■ Work instructions:
Wherever the word "pose" occurs in the lines below, copy the whole line.
Input records Block Start
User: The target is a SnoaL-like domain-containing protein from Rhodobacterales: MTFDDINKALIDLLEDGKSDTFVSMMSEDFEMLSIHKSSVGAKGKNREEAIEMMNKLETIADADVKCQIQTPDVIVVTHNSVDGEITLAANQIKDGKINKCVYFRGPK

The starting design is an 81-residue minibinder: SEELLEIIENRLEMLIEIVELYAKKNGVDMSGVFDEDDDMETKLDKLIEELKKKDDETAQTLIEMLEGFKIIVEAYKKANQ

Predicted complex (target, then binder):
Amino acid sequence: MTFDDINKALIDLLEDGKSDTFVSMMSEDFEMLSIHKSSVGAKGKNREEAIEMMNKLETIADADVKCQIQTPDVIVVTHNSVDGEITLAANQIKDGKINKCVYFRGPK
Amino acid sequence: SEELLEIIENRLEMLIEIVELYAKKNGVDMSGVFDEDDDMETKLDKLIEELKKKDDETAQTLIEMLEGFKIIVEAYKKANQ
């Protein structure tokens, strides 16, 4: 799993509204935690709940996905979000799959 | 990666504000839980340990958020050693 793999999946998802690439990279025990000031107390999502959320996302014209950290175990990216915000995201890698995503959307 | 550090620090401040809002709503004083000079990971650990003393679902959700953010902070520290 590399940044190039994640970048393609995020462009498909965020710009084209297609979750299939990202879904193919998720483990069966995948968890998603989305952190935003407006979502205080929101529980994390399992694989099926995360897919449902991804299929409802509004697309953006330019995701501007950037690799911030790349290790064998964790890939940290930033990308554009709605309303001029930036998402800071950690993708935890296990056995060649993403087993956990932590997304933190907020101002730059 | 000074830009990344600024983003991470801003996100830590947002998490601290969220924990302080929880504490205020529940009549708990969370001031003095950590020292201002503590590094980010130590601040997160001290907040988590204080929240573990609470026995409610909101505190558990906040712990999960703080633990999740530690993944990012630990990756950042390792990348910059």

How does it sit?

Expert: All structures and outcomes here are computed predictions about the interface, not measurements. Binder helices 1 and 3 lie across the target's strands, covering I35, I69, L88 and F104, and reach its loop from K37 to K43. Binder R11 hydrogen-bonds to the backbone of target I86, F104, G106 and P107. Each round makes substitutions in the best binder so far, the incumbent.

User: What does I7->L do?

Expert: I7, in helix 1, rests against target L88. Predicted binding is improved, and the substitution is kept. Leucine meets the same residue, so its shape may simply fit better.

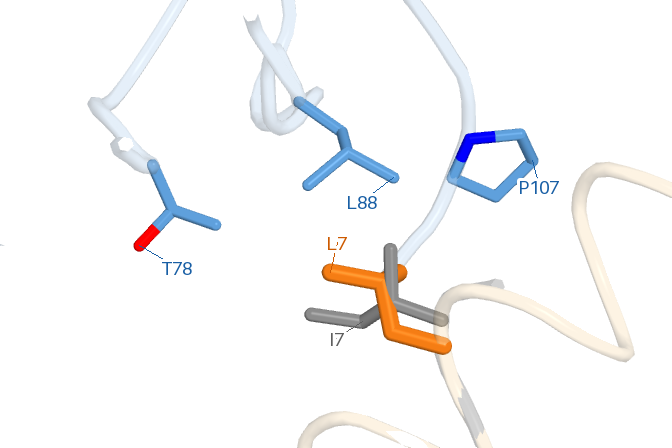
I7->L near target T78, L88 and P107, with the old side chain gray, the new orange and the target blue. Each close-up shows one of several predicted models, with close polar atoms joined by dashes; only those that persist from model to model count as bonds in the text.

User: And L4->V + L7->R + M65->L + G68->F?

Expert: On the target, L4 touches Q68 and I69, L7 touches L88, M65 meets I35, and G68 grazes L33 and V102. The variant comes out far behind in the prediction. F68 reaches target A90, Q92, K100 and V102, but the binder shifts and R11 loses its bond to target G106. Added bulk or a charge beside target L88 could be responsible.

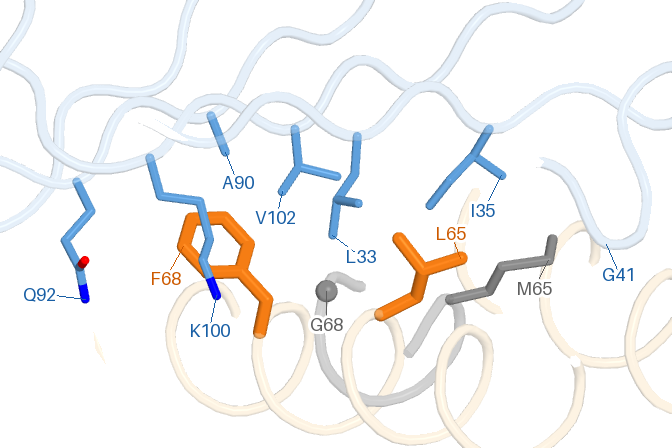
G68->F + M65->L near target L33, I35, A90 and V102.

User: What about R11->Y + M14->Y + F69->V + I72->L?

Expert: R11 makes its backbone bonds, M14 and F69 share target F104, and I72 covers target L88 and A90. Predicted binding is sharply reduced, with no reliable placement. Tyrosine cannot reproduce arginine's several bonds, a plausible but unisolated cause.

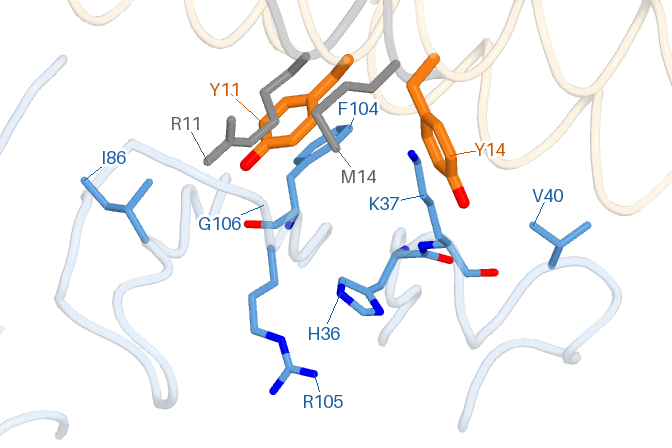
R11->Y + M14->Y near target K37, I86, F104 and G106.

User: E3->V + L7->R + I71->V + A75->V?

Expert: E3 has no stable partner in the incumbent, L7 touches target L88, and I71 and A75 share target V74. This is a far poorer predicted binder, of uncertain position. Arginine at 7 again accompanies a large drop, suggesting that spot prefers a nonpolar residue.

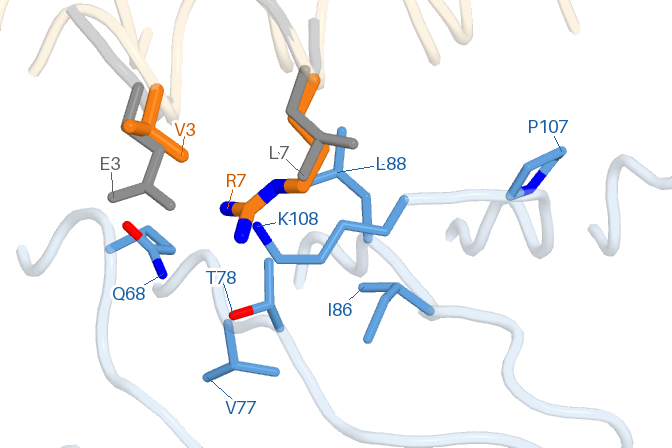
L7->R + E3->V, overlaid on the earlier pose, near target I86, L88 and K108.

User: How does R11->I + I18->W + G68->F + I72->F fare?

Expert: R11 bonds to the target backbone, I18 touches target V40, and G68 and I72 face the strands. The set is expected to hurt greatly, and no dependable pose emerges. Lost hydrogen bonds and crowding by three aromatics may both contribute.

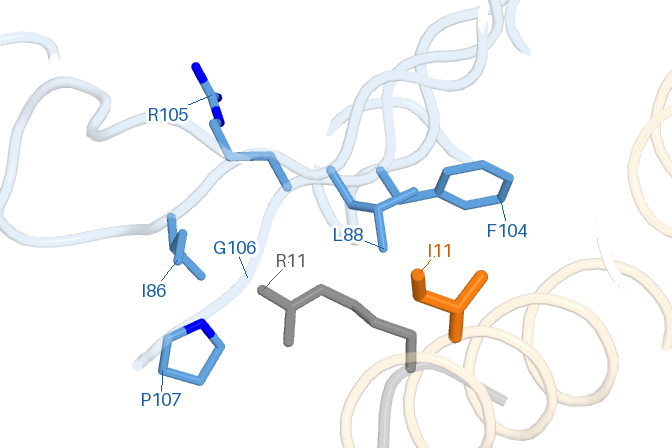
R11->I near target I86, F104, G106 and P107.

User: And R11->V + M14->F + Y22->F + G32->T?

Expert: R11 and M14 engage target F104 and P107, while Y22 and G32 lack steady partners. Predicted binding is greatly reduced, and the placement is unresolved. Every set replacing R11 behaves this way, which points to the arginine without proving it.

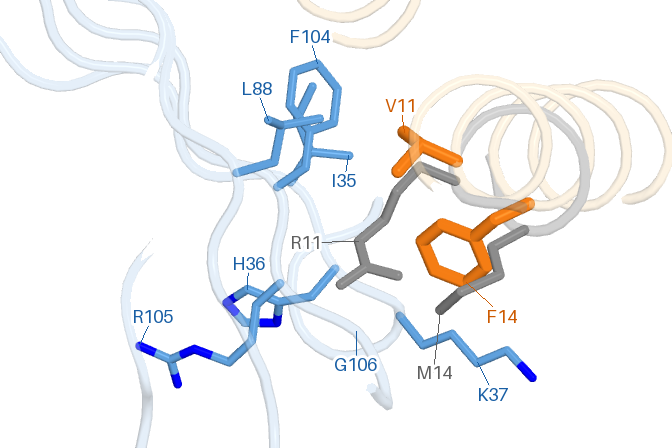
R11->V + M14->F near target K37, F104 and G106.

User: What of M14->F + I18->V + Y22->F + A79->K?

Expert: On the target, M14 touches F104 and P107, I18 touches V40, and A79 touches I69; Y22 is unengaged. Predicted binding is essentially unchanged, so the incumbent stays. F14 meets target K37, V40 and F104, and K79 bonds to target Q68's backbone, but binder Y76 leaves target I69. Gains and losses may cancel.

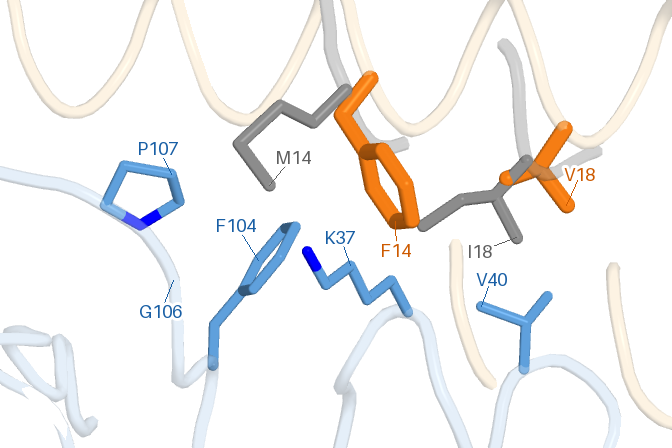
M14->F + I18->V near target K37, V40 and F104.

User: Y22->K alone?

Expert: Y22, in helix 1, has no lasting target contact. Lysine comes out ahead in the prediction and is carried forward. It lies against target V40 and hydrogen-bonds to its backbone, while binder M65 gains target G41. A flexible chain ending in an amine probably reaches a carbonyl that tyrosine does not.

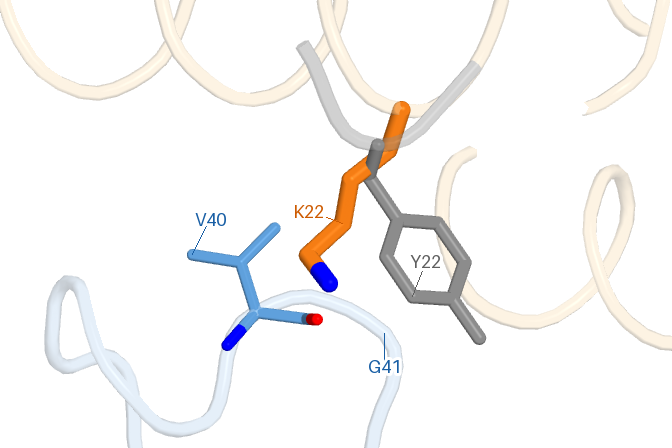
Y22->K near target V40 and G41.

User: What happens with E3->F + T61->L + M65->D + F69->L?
Input records Block End
■ Exercise result:
L7->R + E3->V, overlaid on the earlier pose, near target I86, L88 and K108.
Expert: R11 bonds to the target backbone, I18 touches target V40, and G68 and I72 face the strands. The set is expected to hurt greatly, and no dependable pose emerges. Lost hydrogen bonds and crowding by three aromatics may both contribute.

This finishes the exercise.